Além do desenvolvimento do casal, existe um mistério que não é bem mistério. Ele me deixou bem curiosa, pois não fazia sentido, e fez menos sentido ainda quando foi concluído.
Sempre foi óbvio qual irmão foi sequestrado. O mistério envolvia saber a razão do escritor vir com a história de ter sido abandonado e sequestrado, e ninguém contestá-lo. Gente... Que família merda é essa? O Young Joon é sequestrado por uma doida aleatória, fica refém por 4 dias, volta cheio de traumas e cicatrizes, mas é o Sung Yeon que vira o coitado? E a família deixa?! Não me pareceu por remorso, mas inveja da atenção. Eu sabia que era ilógico o CEO Lee ter abandonado o irmão, já que ele havia dito que o irmão era o pior quando se tratava do bullying que ele sofria. O Lee pode ser um tanto egocêntrico (um narcisista de verdade não teria se preocupado em cuidar da família e não se importaria com ninguém além de si mesmo), mas ele nunca faz mal por querer. Claramente, ele não tem noção de quando está sendo maldoso. A família achou mais justo deixar o filho que de fato sofreu carregar o peso da culpa e deixar o mimado se tornar a vítima. Isso é ridículo.

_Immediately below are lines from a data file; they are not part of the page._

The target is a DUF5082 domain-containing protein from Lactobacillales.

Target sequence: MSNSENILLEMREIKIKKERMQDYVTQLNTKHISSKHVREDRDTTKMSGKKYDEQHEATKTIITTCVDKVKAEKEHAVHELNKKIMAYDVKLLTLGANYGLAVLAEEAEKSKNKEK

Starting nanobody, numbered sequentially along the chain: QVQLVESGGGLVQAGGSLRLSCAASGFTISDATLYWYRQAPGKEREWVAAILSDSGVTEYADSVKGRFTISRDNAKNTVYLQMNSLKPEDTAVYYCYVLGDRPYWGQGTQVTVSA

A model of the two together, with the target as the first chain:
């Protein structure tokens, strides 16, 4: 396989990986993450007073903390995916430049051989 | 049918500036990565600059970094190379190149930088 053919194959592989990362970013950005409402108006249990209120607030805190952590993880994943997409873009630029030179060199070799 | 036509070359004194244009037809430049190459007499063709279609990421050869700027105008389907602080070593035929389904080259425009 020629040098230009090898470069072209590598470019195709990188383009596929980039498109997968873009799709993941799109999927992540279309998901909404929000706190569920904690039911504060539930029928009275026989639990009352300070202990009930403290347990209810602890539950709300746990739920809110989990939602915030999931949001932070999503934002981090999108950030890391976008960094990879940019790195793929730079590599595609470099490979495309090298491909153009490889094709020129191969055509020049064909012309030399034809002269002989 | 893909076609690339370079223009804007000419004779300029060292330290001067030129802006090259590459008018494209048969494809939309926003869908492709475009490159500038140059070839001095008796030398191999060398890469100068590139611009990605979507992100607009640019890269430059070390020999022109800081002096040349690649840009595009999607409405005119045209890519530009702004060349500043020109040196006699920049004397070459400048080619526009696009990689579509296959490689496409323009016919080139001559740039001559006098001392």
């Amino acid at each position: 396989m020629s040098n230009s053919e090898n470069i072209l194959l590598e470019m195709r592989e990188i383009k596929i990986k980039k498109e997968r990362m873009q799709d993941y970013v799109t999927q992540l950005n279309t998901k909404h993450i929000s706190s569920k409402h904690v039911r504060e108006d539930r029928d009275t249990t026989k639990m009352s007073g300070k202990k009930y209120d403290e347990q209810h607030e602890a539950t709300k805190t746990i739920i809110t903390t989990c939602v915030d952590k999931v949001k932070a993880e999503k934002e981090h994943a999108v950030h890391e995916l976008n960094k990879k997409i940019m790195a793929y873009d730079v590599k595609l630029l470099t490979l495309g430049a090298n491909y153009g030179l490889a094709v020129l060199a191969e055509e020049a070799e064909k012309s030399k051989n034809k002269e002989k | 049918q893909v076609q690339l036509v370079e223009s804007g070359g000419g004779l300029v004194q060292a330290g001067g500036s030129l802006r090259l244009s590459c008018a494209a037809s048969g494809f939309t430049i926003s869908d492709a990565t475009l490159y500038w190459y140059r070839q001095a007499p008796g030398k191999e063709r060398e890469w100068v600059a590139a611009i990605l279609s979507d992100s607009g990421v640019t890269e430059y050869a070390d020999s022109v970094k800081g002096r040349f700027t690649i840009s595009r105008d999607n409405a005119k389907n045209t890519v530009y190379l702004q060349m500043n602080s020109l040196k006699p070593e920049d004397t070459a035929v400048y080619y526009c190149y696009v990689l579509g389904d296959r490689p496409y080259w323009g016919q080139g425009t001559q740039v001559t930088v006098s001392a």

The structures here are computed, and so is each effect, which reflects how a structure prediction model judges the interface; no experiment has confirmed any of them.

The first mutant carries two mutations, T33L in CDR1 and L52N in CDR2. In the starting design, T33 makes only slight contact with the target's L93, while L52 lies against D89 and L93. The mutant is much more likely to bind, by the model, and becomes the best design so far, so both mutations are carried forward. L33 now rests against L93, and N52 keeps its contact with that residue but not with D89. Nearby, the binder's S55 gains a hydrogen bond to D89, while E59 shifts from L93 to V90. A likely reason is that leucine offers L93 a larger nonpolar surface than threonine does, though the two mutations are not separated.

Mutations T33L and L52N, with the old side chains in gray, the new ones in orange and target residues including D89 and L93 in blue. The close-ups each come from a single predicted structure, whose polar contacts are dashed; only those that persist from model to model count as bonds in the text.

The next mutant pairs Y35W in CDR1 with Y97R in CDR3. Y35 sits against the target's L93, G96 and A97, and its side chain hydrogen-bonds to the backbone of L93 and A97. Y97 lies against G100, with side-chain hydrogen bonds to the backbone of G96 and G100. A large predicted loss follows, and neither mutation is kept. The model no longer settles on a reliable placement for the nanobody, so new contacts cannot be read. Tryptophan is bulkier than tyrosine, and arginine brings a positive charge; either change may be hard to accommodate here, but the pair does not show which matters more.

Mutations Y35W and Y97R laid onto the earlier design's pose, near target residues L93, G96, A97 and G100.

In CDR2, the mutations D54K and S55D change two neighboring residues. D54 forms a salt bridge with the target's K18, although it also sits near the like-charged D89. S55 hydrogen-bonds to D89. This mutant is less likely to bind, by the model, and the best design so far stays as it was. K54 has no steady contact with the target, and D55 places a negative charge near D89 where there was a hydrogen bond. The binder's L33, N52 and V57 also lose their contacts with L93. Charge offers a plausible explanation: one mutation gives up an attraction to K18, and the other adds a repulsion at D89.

A trama do escritor Morpheu é esquecida no momento que ele surge na história. Os traumas do CEO são todos curados com um beijo. O amigo do Lee só fica choramingando pela ex e fazendo caras e bocas. Nada tem uma uma boa resolução, o que me deixou com um tanto de má vontade para continuar vendo. Não foi ruim. Me diverti com os protagonistas, e os episódios passam rápido. Porém, sempre ficava um sentimento de que podia ser bem melhor. E podia mesmo.